• [Try it] Find and copy each line of the records where the string "Amino" shows up.
===== Material for this task =====
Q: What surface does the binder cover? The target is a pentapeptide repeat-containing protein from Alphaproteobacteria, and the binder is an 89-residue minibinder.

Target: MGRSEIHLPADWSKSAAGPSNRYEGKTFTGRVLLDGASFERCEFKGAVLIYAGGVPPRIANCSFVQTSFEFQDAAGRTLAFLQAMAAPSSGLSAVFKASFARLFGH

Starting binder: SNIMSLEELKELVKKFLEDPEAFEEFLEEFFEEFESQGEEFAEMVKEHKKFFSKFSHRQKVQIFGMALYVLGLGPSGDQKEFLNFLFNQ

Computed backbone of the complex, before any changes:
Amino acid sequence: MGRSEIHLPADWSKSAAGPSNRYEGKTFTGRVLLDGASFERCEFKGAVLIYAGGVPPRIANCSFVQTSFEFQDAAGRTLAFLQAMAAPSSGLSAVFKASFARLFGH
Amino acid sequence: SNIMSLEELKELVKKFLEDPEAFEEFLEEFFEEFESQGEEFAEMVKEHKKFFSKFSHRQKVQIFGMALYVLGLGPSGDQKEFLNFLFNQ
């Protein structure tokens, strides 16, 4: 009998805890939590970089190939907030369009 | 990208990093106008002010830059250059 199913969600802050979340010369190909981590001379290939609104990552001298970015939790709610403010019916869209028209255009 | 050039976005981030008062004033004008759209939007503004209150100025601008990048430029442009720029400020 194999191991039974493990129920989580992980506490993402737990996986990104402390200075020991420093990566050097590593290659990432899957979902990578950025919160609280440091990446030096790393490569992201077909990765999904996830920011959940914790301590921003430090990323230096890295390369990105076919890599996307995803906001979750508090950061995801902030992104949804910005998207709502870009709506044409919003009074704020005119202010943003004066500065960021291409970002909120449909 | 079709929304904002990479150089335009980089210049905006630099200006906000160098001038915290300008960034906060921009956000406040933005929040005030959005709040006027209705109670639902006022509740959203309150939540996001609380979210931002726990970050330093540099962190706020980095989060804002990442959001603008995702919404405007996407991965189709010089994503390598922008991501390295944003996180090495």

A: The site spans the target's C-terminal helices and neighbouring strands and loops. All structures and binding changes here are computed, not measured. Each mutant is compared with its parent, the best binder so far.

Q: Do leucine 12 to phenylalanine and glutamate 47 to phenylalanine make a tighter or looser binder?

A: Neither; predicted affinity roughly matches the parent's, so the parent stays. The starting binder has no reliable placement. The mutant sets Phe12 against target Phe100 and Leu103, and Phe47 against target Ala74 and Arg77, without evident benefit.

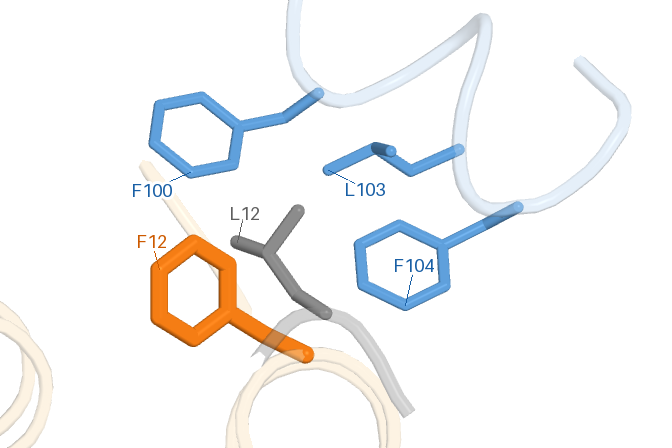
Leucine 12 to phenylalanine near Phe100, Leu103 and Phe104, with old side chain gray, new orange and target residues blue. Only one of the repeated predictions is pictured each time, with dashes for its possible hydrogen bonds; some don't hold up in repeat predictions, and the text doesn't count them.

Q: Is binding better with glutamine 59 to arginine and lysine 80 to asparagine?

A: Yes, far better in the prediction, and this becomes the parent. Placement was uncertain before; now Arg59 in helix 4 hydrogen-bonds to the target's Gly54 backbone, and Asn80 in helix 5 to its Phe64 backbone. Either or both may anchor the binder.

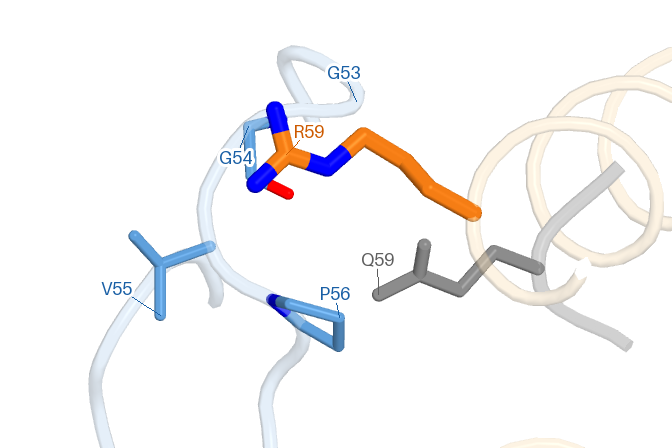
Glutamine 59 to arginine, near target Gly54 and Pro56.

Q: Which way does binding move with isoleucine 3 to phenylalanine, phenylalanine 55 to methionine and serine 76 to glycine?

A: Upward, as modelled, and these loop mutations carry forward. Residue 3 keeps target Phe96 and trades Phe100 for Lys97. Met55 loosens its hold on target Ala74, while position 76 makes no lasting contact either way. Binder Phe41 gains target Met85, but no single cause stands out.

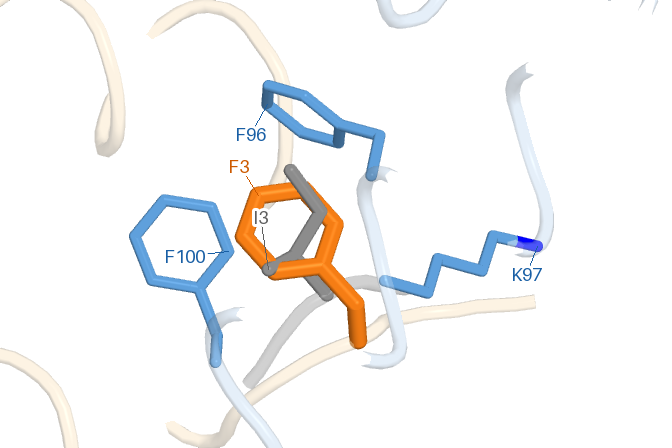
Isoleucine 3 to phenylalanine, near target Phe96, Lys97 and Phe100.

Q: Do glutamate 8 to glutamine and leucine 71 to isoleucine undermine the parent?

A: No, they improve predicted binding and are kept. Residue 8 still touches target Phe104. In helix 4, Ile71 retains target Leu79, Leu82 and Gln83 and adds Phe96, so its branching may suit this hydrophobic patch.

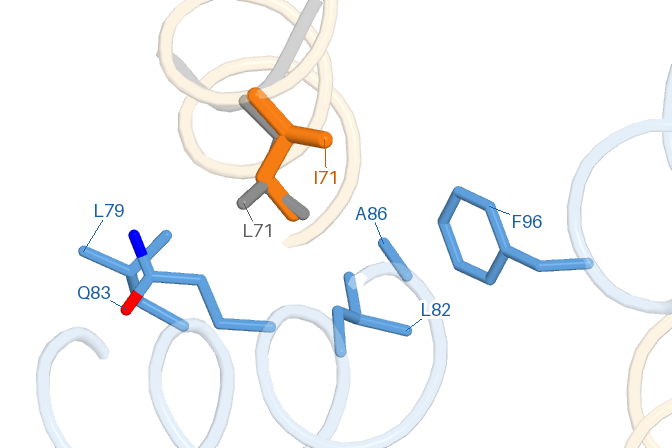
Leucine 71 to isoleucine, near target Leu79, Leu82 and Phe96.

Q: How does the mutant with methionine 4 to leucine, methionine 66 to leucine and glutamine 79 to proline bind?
=====
• [Reply to the exercise]
Amino acid sequence: MGRSEIHLPADWSKSAAGPSNRYEGKTFTGRVLLDGASFERCEFKGAVLIYAGGVPPRIANCSFVQTSFEFQDAAGRTLAFLQAMAAPSSGLSAVFKASFARLFGH
Amino acid sequence: SNIMSLEELKELVKKFLEDPEAFEEFLEEFFEEFESQGEEFAEMVKEHKKFFSKFSHRQKVQIFGMALYVLGLGPSGDQKEFLNFLFNQ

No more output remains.